The remit of the Center will be to coordinate with the already existing IHEU Bio Ethics Network based in Brussels, work with a voluntary network of experts, produce resources for the media, help provide input for the creation of official Humanist positions, undertake a detailed study of the implications of these developments in the context of existing statements on Humanism (manifestoes and declarations), lobby at the UN, and draft and comment on model legislative proposals as part of lobbying activity. The Center will establish working relationships with organizations concerned with bioethics, such as those involved with the Human Genome Project, and their Ethical, Legal, Social Issues (ELSI) programme. IHEU will identify friendly countries and aim to influence policy decisions by lobbying governments – for example countries like Britain, Argentina, Japan, South Korea, Mexico and Russia – which voted against the American proposal to ban cloning. Through its web presence and projected activities the Center will raise the awareness of the ethical implications of the developments relating to the human genome, cloning, and stem cell research.

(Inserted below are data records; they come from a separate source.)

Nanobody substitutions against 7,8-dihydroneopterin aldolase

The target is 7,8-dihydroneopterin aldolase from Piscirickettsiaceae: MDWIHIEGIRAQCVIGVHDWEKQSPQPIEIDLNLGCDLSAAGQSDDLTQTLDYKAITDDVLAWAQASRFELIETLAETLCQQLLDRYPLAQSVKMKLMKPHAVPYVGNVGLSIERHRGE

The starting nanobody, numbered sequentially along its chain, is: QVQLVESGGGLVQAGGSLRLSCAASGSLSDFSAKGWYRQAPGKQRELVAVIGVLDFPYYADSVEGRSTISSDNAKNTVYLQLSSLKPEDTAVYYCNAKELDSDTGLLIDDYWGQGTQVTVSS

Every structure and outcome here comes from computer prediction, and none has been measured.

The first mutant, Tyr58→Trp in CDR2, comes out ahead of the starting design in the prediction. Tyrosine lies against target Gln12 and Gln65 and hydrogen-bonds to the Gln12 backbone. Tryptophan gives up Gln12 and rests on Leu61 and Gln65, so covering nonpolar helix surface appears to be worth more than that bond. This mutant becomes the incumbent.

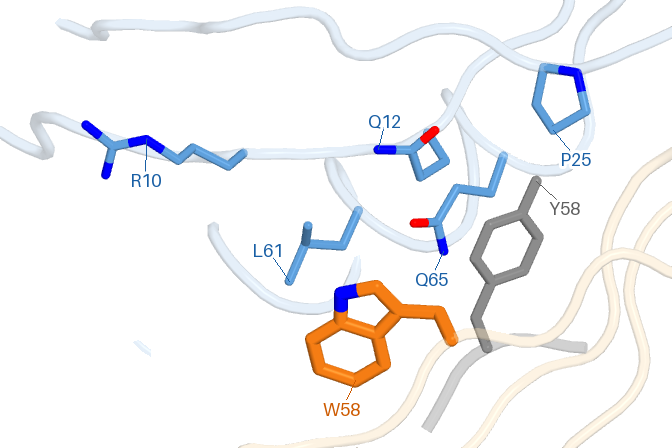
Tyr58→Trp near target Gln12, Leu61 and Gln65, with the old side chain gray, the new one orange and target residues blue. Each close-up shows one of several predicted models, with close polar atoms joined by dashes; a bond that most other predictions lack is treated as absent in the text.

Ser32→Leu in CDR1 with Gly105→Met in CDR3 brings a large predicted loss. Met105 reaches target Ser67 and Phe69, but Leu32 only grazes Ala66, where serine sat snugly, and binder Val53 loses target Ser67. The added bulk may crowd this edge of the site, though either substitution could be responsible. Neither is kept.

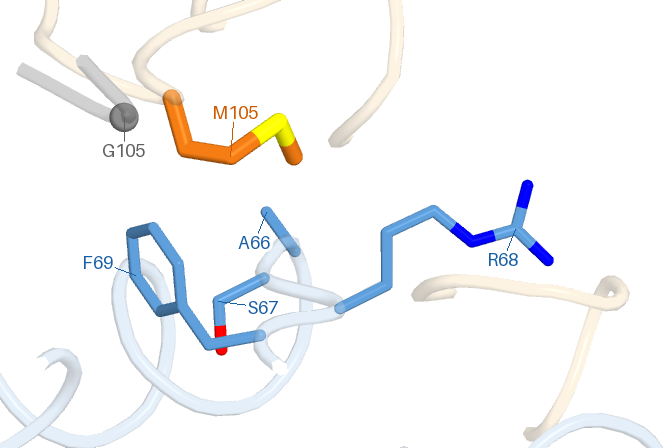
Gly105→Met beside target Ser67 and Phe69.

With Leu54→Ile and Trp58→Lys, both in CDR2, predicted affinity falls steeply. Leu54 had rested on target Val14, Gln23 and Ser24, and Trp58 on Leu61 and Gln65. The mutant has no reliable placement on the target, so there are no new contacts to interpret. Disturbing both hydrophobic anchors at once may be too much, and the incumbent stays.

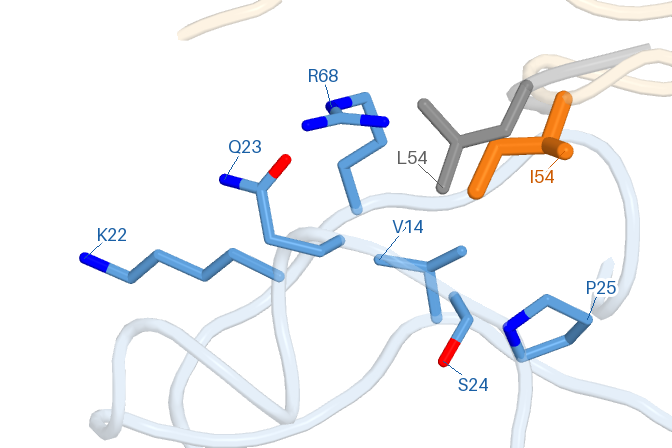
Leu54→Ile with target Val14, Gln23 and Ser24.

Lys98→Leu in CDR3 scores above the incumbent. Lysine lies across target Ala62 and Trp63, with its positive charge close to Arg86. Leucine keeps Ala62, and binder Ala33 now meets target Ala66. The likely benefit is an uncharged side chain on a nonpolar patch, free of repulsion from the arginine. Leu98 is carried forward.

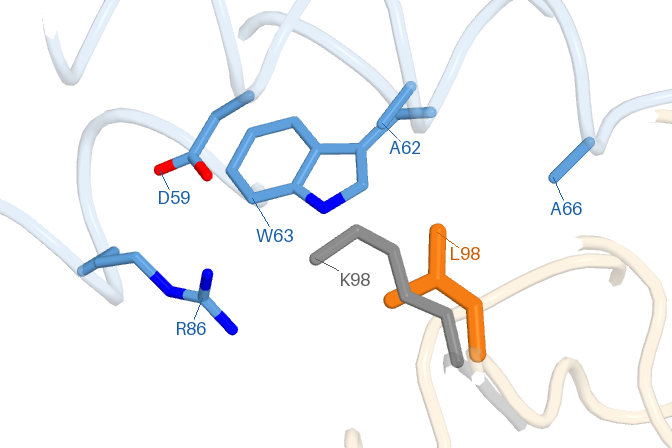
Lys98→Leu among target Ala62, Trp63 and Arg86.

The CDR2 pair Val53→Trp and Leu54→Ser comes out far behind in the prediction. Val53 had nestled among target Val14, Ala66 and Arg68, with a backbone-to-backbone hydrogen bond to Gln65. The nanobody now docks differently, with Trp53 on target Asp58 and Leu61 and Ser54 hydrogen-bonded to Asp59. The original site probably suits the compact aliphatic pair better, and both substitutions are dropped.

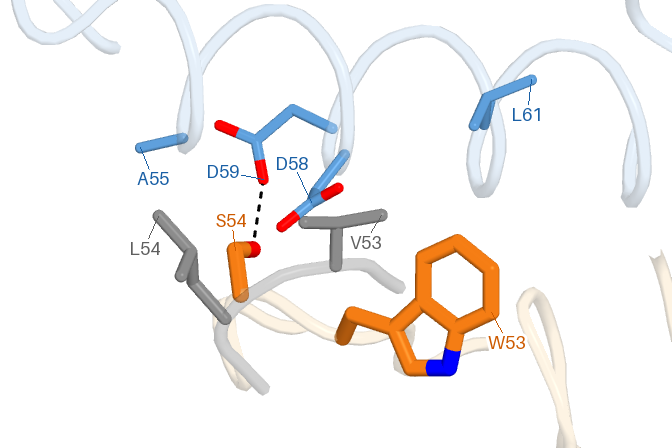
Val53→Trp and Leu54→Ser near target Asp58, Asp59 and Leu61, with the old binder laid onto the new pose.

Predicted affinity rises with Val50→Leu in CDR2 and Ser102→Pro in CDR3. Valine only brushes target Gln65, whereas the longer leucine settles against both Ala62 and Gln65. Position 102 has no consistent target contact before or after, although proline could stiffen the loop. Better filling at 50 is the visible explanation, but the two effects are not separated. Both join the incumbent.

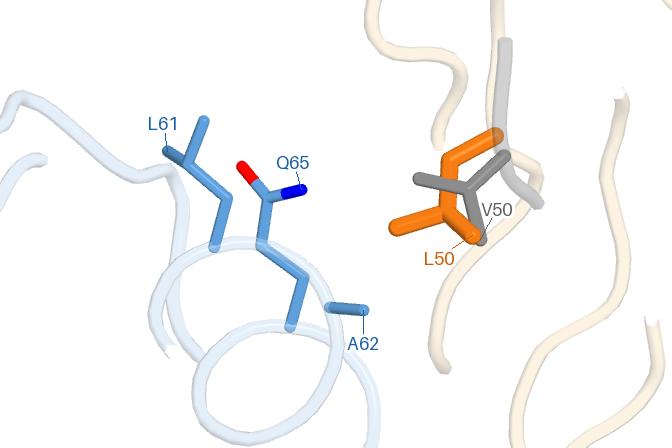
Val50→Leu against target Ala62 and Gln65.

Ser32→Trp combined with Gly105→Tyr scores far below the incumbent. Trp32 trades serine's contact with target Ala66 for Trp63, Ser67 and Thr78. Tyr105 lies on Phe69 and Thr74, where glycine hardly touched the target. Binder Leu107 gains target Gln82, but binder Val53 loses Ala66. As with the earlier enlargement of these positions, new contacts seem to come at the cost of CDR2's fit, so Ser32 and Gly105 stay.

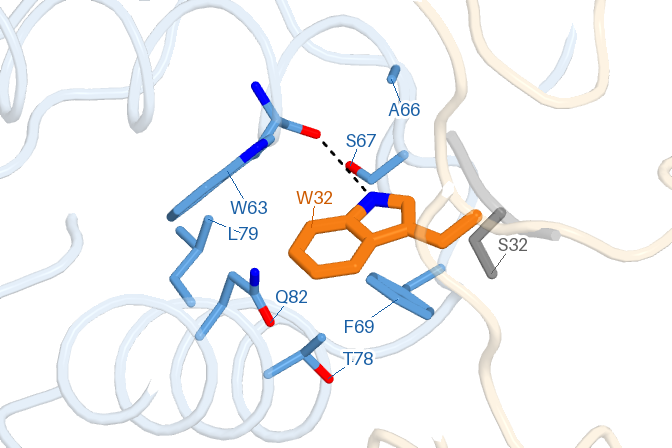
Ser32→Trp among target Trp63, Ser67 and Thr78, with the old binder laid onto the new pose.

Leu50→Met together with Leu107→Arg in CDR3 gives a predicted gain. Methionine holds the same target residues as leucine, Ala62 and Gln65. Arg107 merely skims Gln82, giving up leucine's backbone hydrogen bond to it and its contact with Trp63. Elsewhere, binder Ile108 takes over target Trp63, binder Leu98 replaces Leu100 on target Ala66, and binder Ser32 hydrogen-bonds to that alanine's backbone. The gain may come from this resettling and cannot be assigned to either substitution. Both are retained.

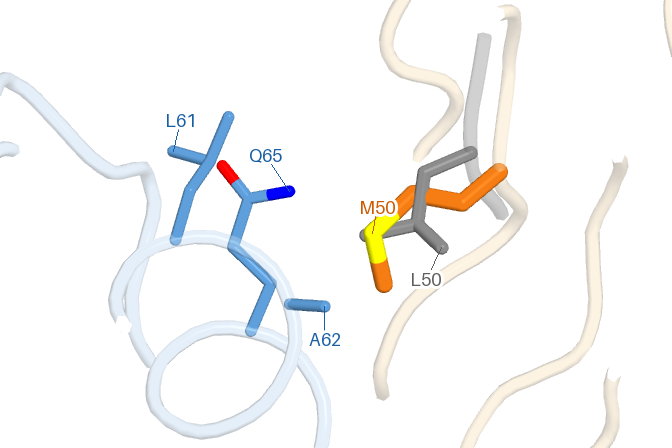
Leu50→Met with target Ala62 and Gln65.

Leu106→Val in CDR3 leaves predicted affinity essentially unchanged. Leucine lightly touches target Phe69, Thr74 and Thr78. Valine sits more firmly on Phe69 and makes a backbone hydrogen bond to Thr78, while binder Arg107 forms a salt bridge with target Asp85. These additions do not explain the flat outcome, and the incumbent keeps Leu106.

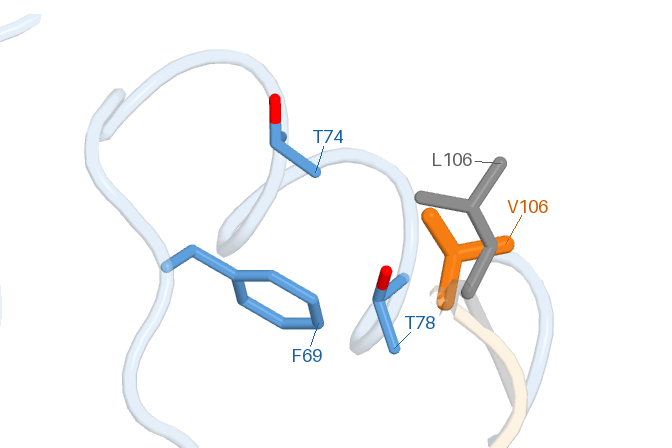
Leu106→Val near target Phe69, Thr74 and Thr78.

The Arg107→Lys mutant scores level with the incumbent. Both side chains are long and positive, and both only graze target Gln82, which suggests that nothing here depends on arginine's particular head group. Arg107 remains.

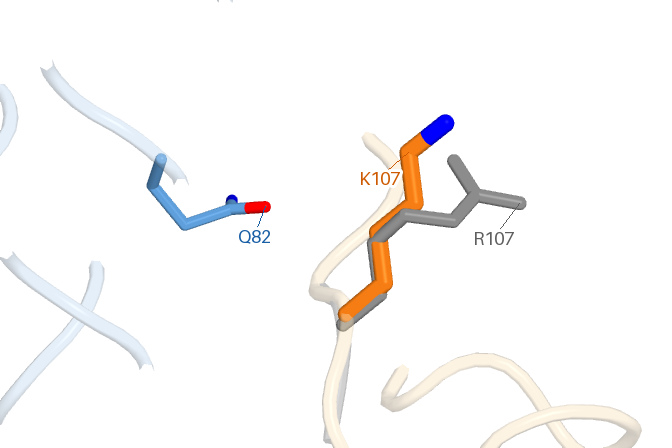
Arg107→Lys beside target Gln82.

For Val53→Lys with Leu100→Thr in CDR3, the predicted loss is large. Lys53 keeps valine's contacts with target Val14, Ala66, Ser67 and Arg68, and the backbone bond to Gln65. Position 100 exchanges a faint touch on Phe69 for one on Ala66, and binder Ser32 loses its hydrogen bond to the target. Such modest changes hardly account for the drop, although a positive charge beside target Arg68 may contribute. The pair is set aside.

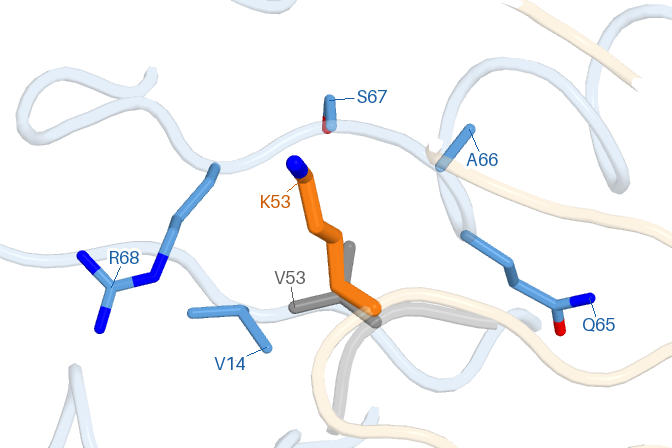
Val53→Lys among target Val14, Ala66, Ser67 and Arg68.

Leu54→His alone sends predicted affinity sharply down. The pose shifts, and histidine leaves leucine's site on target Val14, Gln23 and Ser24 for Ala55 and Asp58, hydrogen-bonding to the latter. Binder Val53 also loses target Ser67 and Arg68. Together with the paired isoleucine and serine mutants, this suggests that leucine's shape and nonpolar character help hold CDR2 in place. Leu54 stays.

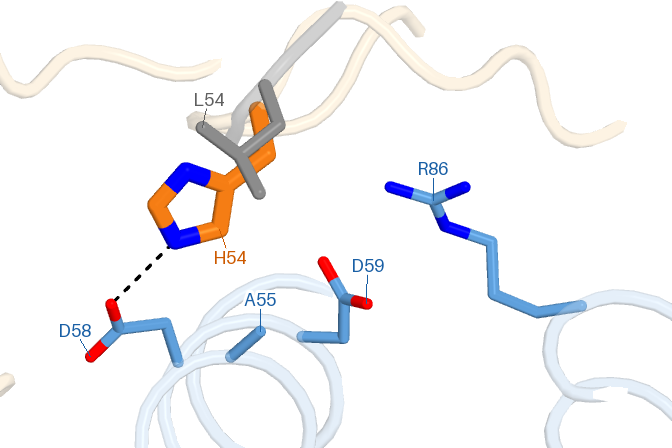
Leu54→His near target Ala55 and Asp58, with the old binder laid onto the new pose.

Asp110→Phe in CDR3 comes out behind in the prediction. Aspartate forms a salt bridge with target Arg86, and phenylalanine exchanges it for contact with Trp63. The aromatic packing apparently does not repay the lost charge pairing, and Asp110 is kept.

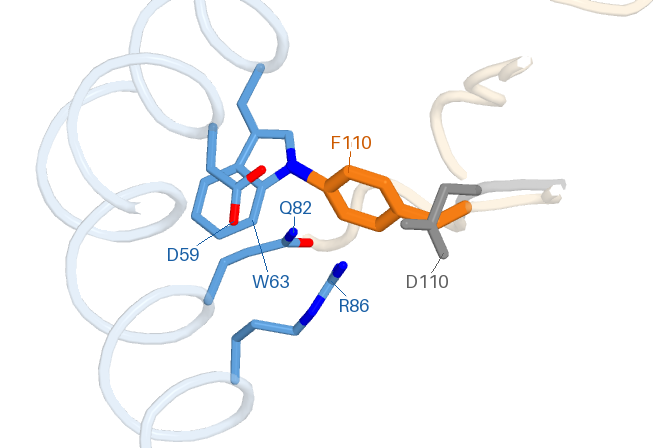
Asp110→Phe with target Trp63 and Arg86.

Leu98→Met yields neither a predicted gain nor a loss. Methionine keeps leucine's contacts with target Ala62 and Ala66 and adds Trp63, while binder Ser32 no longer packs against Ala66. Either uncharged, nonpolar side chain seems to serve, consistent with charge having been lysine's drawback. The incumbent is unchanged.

With targets set for three years and within the limitations of a small Center, the IHEU-Appignani Center for Bioethics will attempt to influence policy decisions related to all aspects of modern biological developments and their ethical implications, and to raise awareness about bioethics in a Humanistic way.

IHEU is also seeking input from its member organizations and other associates as regards the work of the Center. Through its role as the umbrella organization of humanist, rationalist, atheist, ethical, cultural and laique organizations across the globe, IHEU can hopefully help to counter the agenda of the conservative lobby, in the interests of human welfare.